Anna also sees patients for revision surgery — treating toenails where a previous procedure performed elsewhere has not been successful. If you have already had nail surgery that has failed, this does not mean you are out of options.
Costs and What Is Included
At our Hendon clinic, standard ingrown toenail surgery costs £286 per toe. This is an all-inclusive price covering:
The initial consultation and assessment, the surgical procedure itself, all materials and dressings used during surgery, and two follow-up appointments to check healing.
There are no hidden fees. The price you are quoted is the price you pay.
Emergency surgery (within 24 hours) is available for £500 per toe for patients with severe infection or urgent need. This includes the same comprehensive aftercare.

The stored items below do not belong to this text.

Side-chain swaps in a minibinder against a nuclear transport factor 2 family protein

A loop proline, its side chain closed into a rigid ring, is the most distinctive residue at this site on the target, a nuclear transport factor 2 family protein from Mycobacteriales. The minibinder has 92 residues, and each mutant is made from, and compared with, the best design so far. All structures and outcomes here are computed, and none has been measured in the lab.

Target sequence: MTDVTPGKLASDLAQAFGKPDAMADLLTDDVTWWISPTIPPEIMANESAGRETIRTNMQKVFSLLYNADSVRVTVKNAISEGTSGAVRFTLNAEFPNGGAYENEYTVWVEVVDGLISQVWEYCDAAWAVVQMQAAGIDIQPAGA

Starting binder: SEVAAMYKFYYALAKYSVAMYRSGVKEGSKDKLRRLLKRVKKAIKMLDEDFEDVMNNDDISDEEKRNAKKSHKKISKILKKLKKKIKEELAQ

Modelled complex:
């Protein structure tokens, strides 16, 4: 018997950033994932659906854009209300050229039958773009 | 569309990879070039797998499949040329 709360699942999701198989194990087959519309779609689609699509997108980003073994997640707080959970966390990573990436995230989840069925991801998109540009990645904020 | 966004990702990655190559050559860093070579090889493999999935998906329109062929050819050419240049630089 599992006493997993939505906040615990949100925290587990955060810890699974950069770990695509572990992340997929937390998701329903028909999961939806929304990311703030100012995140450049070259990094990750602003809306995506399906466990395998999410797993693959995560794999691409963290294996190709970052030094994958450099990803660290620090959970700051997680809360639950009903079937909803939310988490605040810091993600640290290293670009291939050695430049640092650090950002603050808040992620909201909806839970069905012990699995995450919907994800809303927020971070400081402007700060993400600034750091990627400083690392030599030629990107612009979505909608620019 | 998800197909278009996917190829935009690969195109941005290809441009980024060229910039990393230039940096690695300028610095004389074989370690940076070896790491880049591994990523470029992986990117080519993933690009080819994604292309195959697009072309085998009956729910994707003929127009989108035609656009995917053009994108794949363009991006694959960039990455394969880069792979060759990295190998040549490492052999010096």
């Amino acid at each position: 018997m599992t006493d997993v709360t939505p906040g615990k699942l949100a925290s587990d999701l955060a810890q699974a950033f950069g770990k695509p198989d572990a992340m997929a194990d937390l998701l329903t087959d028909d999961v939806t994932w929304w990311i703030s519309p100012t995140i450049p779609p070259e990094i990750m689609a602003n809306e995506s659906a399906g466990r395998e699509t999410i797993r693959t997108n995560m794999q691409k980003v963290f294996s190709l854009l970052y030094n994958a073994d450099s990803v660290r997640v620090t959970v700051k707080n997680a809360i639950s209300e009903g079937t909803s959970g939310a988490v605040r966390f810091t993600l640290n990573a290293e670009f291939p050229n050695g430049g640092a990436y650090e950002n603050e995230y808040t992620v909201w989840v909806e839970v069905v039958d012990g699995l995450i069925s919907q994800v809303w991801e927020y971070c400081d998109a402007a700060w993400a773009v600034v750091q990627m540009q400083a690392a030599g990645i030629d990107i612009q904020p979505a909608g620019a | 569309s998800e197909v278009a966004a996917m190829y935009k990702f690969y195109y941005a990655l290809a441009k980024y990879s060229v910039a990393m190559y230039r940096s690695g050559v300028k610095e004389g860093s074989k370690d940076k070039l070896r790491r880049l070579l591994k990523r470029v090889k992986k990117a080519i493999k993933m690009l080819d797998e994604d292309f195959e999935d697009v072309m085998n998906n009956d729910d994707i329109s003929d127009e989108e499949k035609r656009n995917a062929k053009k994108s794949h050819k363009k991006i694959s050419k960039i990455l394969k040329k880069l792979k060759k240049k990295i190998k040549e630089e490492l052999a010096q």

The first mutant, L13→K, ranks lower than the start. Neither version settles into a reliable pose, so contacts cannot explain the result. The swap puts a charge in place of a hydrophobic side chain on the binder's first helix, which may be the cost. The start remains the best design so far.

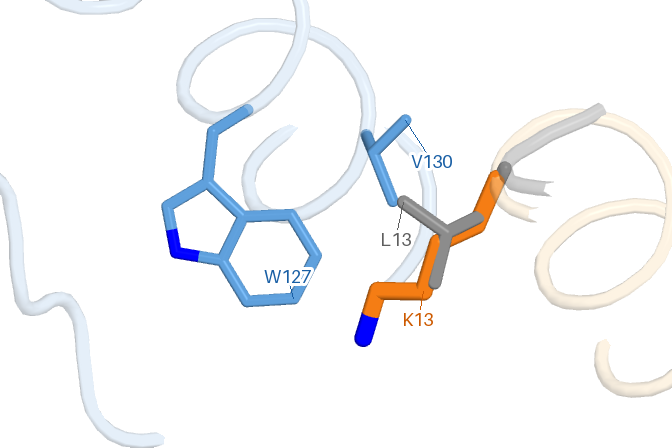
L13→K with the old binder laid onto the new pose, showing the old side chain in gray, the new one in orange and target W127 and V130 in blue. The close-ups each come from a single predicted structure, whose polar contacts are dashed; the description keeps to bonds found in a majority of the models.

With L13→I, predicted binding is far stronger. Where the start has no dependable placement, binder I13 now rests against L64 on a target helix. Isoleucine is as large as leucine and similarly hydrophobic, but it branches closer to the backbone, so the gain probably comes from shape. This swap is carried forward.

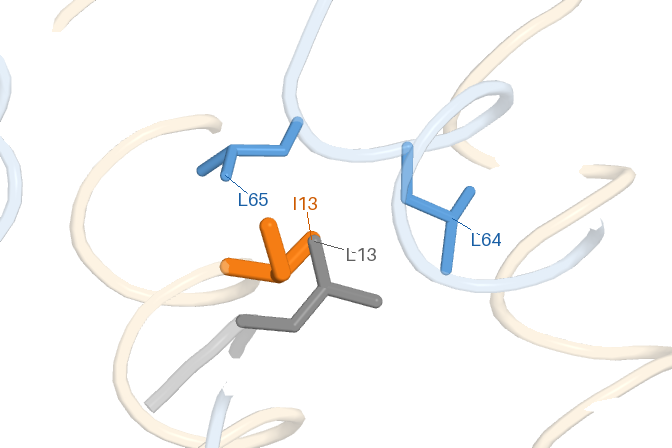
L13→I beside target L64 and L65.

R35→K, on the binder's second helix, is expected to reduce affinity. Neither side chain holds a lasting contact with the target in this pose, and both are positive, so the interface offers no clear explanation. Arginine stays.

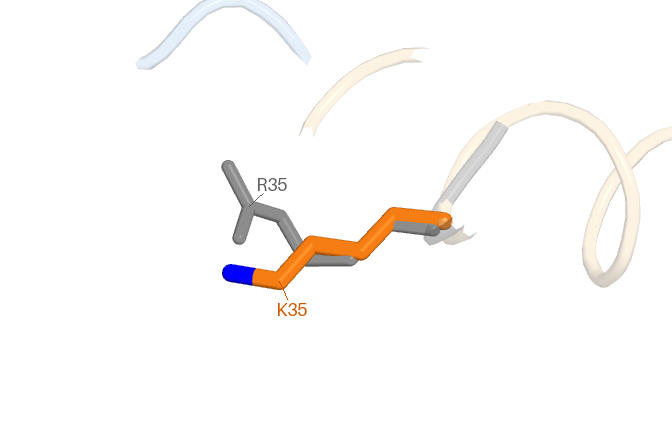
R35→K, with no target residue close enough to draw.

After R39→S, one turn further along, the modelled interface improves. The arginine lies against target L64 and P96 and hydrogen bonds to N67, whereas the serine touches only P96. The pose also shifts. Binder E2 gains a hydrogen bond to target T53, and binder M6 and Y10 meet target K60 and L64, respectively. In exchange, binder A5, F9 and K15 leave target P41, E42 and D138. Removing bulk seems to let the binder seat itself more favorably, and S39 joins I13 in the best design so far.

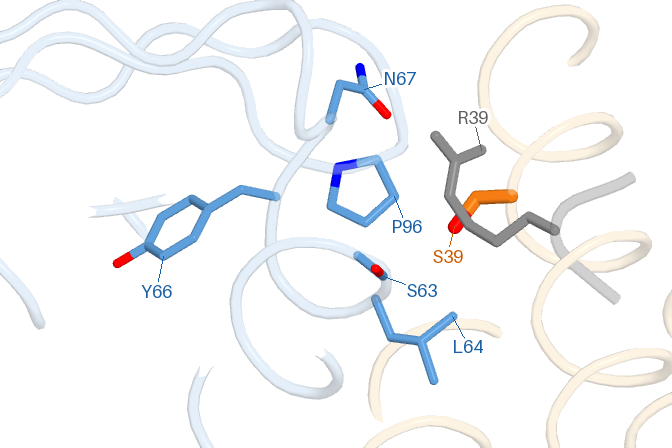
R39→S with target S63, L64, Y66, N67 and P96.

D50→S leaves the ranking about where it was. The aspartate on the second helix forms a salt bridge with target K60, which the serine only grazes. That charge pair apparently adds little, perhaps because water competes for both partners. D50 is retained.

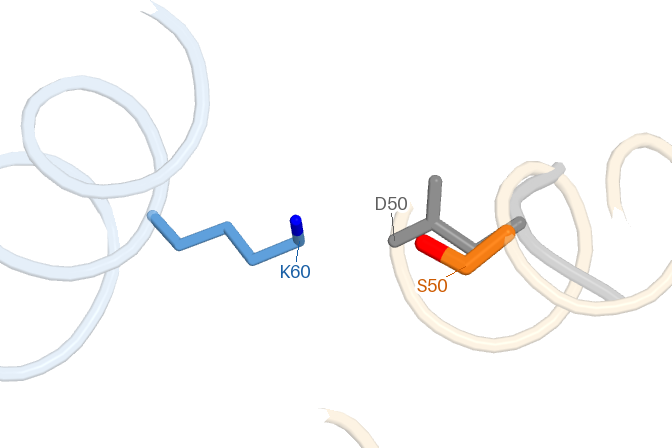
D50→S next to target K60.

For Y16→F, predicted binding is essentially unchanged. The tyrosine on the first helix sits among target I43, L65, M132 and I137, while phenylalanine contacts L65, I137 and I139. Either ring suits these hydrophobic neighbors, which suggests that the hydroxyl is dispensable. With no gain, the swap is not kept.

For patients with private health insurance, Anna is a BUPA Fee Assured provider (Member 310655), meaning BUPA has pre-approved her fees. If you have BUPA cover, you may be able to claim some or all of the cost. Check with your insurer before your appointment.

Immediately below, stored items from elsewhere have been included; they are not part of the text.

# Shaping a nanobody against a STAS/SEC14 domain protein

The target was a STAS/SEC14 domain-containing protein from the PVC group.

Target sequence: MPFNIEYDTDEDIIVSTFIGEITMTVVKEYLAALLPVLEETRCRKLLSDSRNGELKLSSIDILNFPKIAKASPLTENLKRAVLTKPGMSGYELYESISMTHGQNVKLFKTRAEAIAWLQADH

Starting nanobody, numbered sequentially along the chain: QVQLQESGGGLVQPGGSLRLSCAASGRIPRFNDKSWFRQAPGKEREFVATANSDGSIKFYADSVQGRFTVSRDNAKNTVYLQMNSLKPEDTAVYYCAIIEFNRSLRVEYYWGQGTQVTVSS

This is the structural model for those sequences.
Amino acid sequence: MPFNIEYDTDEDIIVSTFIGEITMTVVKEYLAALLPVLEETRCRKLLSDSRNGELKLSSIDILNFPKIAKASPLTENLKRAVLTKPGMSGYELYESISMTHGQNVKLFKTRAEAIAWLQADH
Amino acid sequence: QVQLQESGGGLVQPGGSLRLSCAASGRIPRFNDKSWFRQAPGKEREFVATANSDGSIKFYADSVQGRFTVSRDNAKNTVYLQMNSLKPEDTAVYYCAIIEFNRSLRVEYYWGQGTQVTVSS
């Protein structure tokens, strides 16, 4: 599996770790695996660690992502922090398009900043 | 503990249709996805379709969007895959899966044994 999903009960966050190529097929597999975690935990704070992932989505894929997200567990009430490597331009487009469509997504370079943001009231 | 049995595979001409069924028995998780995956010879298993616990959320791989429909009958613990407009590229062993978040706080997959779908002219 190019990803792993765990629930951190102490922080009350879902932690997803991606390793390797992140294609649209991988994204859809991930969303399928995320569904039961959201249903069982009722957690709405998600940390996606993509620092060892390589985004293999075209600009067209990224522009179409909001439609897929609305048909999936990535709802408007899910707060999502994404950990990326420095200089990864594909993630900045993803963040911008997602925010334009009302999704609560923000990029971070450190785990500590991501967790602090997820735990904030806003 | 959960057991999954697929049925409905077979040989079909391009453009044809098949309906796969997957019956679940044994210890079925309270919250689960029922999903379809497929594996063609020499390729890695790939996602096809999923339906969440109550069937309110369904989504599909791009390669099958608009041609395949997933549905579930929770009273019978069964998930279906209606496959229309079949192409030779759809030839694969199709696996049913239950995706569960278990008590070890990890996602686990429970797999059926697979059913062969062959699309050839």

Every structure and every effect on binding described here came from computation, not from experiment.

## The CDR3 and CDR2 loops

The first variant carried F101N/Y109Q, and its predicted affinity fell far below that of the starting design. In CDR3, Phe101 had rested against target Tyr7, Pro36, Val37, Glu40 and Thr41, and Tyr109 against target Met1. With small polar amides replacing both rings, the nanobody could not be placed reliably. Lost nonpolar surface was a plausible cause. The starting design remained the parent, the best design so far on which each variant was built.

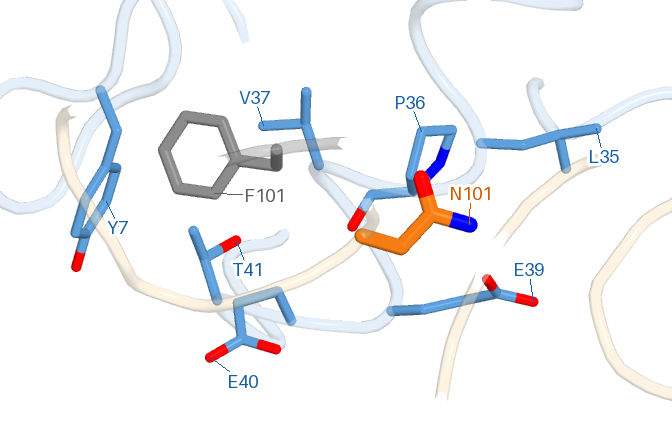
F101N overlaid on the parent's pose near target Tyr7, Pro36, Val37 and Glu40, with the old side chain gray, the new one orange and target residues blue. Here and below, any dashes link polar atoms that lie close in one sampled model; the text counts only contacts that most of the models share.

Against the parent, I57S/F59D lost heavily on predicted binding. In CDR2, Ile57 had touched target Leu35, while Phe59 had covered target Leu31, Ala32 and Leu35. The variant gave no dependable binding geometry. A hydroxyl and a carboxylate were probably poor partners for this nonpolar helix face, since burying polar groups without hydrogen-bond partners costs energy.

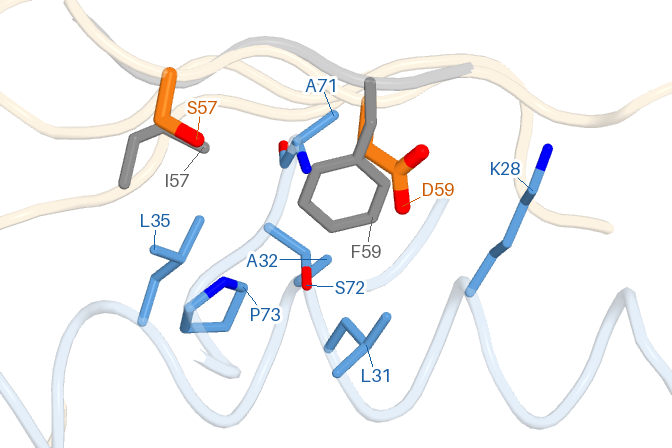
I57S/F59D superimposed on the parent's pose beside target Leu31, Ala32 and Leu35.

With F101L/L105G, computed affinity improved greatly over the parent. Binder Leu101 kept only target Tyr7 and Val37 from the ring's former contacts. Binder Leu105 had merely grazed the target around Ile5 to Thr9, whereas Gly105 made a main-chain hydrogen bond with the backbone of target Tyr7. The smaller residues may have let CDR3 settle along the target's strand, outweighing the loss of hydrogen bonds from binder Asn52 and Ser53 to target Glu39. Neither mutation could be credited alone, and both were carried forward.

Compared to hospital-based surgery in London (typically £1,000–£2,000+), private podiatric surgery offers the same procedure at a fraction of the cost, without lengthy NHS waiting lists, and with direct access to the treating clinician throughout your care.
How to Choose a Practitioner
If you are considering ingrown toenail surgery, there are several things to look for when choosing a practitioner:
HCPC registration. Your podiatrist should be registered with the Health and Care Professions Council. This is a legal requirement in the UK — anyone performing podiatric surgery must hold current HCPC registration. You can check registration online at hcpc-uk.org.

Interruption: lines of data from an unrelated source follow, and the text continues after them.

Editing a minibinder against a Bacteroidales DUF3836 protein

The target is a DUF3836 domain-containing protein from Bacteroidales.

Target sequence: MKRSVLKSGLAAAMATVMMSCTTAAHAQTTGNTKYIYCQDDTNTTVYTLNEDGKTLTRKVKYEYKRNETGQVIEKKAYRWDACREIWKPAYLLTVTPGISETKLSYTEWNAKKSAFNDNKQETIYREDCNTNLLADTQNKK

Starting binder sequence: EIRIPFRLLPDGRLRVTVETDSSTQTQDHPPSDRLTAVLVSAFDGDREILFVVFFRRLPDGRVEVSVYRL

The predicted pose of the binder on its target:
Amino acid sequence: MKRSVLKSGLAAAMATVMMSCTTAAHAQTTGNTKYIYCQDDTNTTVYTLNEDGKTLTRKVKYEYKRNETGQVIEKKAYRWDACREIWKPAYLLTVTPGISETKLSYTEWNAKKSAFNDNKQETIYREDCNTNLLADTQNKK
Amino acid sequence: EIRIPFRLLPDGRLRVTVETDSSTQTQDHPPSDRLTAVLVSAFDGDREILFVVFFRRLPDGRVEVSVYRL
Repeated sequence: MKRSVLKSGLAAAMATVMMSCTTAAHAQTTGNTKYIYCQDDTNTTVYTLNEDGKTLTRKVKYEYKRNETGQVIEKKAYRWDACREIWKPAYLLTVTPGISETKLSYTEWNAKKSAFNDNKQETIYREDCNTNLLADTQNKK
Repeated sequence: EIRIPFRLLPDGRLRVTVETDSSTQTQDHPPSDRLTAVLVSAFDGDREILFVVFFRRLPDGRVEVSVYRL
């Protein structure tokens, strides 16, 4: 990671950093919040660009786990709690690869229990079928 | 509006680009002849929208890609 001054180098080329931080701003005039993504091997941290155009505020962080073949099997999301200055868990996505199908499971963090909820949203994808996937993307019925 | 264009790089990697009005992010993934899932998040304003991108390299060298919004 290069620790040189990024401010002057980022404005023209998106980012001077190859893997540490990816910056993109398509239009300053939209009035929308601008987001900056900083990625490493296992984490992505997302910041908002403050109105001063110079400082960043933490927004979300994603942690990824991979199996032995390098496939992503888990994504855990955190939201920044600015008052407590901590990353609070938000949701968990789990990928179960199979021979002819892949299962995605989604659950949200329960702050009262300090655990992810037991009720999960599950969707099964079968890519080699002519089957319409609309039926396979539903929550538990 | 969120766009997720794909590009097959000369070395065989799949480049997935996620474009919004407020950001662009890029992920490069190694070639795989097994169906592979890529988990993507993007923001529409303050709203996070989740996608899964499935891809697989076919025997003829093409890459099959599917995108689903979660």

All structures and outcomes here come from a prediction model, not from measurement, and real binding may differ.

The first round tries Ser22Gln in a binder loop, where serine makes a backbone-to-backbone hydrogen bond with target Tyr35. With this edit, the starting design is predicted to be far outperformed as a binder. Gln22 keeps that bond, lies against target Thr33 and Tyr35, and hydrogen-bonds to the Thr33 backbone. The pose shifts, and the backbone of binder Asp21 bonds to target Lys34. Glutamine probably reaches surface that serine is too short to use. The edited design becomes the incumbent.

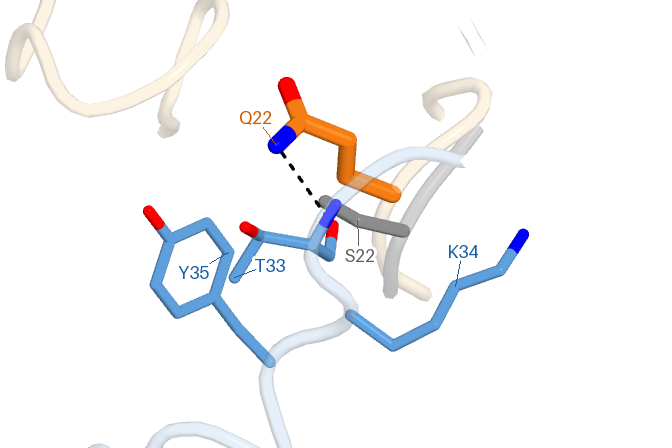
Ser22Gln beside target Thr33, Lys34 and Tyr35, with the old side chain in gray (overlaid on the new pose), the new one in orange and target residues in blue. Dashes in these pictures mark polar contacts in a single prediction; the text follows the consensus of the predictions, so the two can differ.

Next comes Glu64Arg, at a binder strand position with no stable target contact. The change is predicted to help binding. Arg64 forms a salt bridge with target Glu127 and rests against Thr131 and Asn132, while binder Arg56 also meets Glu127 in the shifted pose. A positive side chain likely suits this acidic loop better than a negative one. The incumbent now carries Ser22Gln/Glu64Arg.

Experience with nail surgery specifically. Not all podiatrists perform surgery regularly. Ask how many procedures they carry out and whether they take on revision cases (which require more skill).
Clear pricing with no hidden costs. You should know exactly what you will pay before committing. Be wary of clinics that quote a low initial fee and then add charges for follow-ups, dressings, or the procedure itself.
Aftercare included. Surgery is only part of the process. Good aftercare — including follow-up appointments and ongoing support if you have any concerns — is essential for a successful outcome.
Insurance recognition. If you plan to claim through private insurance, check that the practitioner is recognised by your provider.